(Records drawn from a dataset)
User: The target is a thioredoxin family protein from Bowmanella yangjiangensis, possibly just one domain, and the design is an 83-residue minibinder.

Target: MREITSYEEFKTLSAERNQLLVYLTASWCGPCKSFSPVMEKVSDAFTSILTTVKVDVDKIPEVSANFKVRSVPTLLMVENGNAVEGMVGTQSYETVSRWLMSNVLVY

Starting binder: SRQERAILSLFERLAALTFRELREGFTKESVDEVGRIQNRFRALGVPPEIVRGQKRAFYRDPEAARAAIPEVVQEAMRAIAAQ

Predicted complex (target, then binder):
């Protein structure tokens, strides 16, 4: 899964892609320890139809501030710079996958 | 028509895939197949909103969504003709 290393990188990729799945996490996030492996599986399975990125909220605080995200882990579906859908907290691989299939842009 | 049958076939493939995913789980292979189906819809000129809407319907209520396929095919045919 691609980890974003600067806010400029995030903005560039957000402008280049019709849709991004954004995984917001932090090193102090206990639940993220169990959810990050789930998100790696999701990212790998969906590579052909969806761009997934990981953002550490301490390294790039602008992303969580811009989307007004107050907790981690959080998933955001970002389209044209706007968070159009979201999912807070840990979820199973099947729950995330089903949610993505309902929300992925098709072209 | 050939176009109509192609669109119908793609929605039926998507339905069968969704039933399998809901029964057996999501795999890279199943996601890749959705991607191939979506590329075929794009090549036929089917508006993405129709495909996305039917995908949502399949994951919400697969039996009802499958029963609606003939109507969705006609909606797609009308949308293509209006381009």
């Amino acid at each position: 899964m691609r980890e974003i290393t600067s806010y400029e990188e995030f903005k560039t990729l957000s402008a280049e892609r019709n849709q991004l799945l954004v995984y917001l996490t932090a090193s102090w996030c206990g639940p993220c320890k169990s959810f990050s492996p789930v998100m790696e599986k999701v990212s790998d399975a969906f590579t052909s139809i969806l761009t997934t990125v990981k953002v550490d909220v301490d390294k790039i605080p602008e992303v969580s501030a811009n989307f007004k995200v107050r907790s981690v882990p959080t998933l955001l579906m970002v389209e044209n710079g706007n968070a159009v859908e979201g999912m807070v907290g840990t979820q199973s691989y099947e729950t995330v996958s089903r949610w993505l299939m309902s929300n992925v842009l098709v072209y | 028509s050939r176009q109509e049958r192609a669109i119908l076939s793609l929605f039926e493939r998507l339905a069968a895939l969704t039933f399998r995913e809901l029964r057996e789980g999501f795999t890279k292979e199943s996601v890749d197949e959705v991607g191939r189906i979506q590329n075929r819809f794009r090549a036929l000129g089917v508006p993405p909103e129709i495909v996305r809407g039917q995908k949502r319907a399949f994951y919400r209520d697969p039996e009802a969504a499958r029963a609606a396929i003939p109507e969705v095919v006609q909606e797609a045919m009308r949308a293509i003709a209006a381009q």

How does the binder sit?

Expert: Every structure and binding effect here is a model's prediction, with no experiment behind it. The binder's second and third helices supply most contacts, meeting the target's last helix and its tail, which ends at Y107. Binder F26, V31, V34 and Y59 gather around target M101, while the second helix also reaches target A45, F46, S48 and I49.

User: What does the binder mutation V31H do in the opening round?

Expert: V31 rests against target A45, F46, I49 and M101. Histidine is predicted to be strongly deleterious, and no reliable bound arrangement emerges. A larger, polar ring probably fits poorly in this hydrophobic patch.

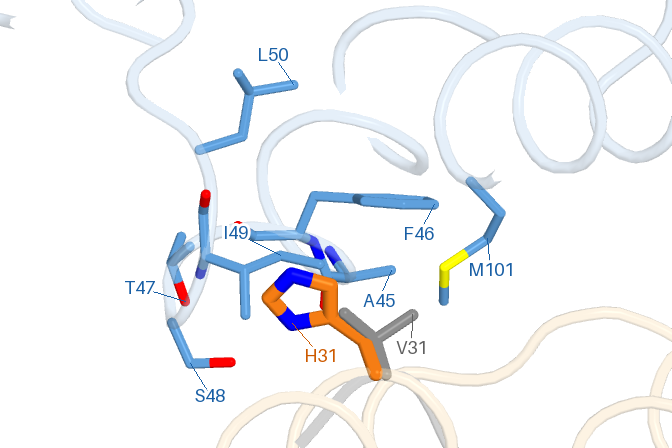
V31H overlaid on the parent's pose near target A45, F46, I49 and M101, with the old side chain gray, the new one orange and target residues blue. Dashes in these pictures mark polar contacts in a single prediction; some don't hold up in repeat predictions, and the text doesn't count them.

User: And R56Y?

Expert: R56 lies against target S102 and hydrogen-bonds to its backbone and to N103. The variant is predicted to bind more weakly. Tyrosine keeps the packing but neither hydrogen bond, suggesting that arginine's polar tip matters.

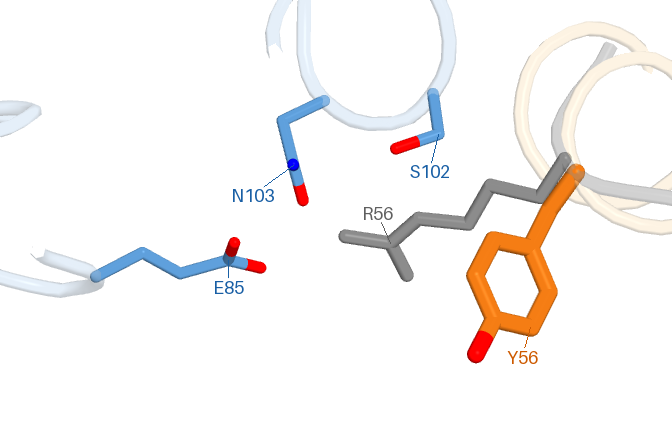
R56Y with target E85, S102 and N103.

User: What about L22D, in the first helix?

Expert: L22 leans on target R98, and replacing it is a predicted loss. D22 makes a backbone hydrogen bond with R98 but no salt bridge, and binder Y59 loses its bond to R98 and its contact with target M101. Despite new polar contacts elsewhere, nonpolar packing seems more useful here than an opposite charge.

EXERCISE DIRECTIONS: Set the records down again precisely, skipping every image.

RESULT OF THIS TASK:
User: The target is a thioredoxin family protein from Bowmanella yangjiangensis, possibly just one domain, and the design is an 83-residue minibinder.

Target: MREITSYEEFKTLSAERNQLLVYLTASWCGPCKSFSPVMEKVSDAFTSILTTVKVDVDKIPEVSANFKVRSVPTLLMVENGNAVEGMVGTQSYETVSRWLMSNVLVY

Starting binder: SRQERAILSLFERLAALTFRELREGFTKESVDEVGRIQNRFRALGVPPEIVRGQKRAFYRDPEAARAAIPEVVQEAMRAIAAQ

Predicted complex (target, then binder):
């Protein structure tokens, strides 16, 4: 899964892609320890139809501030710079996958 | 028509895939197949909103969504003709 290393990188990729799945996490996030492996599986399975990125909220605080995200882990579906859908907290691989299939842009 | 049958076939493939995913789980292979189906819809000129809407319907209520396929095919045919 691609980890974003600067806010400029995030903005560039957000402008280049019709849709991004954004995984917001932090090193102090206990639940993220169990959810990050789930998100790696999701990212790998969906590579052909969806761009997934990981953002550490301490390294790039602008992303969580811009989307007004107050907790981690959080998933955001970002389209044209706007968070159009979201999912807070840990979820199973099947729950995330089903949610993505309902929300992925098709072209 | 050939176009109509192609669109119908793609929605039926998507339905069968969704039933399998809901029964057996999501795999890279199943996601890749959705991607191939979506590329075929794009090549036929089917508006993405129709495909996305039917995908949502399949994951919400697969039996009802499958029963609606003939109507969705006609909606797609009308949308293509209006381009």
């Amino acid at each position: 899964m691609r980890e974003i290393t600067s806010y400029e990188e995030f903005k560039t990729l957000s402008a280049e892609r019709n849709q991004l799945l954004v995984y917001l996490t932090a090193s102090w996030c206990g639940p993220c320890k169990s959810f990050s492996p789930v998100m790696e599986k999701v990212s790998d399975a969906f590579t052909s139809i969806l761009t997934t990125v990981k953002v550490d909220v301490d390294k790039i605080p602008e992303v969580s501030a811009n989307f007004k995200v107050r907790s981690v882990p959080t998933l955001l579906m970002v389209e044209n710079g706007n968070a159009v859908e979201g999912m807070v907290g840990t979820q199973s691989y099947e729950t995330v996958s089903r949610w993505l299939m309902s929300n992925v842009l098709v072209y | 028509s050939r176009q109509e049958r192609a669109i119908l076939s793609l929605f039926e493939r998507l339905a069968a895939l969704t039933f399998r995913e809901l029964r057996e789980g999501f795999t890279k292979e199943s996601v890749d197949e959705v991607g191939r189906i979506q590329n075929r819809f794009r090549a036929l000129g089917v508006p993405p909103e129709i495909v996305r809407g039917q995908k949502r319907a399949f994951y919400r209520d697969p039996e009802a969504a499958r029963a609606a396929i003939p109507e969705v095919v006609q909606e797609a045919m009308r949308a293509i003709a209006a381009q």

How does the binder sit?

Expert: Every structure and binding effect here is a model's prediction, with no experiment behind it. The binder's second and third helices supply most contacts, meeting the target's last helix and its tail, which ends at Y107. Binder F26, V31, V34 and Y59 gather around target M101, while the second helix also reaches target A45, F46, S48 and I49.

User: What does the binder mutation V31H do in the opening round?

Expert: V31 rests against target A45, F46, I49 and M101. Histidine is predicted to be strongly deleterious, and no reliable bound arrangement emerges. A larger, polar ring probably fits poorly in this hydrophobic patch.

V31H overlaid on the parent's pose near target A45, F46, I49 and M101, with the old side chain gray, the new one orange and target residues blue. Dashes in these pictures mark polar contacts in a single prediction; some don't hold up in repeat predictions, and the text doesn't count them.

User: And R56Y?

Expert: R56 lies against target S102 and hydrogen-bonds to its backbone and to N103. The variant is predicted to bind more weakly. Tyrosine keeps the packing but neither hydrogen bond, suggesting that arginine's polar tip matters.

R56Y with target E85, S102 and N103.

User: What about L22D, in the first helix?

Expert: L22 leans on target R98, and replacing it is a predicted loss. D22 makes a backbone hydrogen bond with R98 but no salt bridge, and binder Y59 loses its bond to R98 and its contact with target M101. Despite new polar contacts elsewhere, nonpolar packing seems more useful here than an opposite charge.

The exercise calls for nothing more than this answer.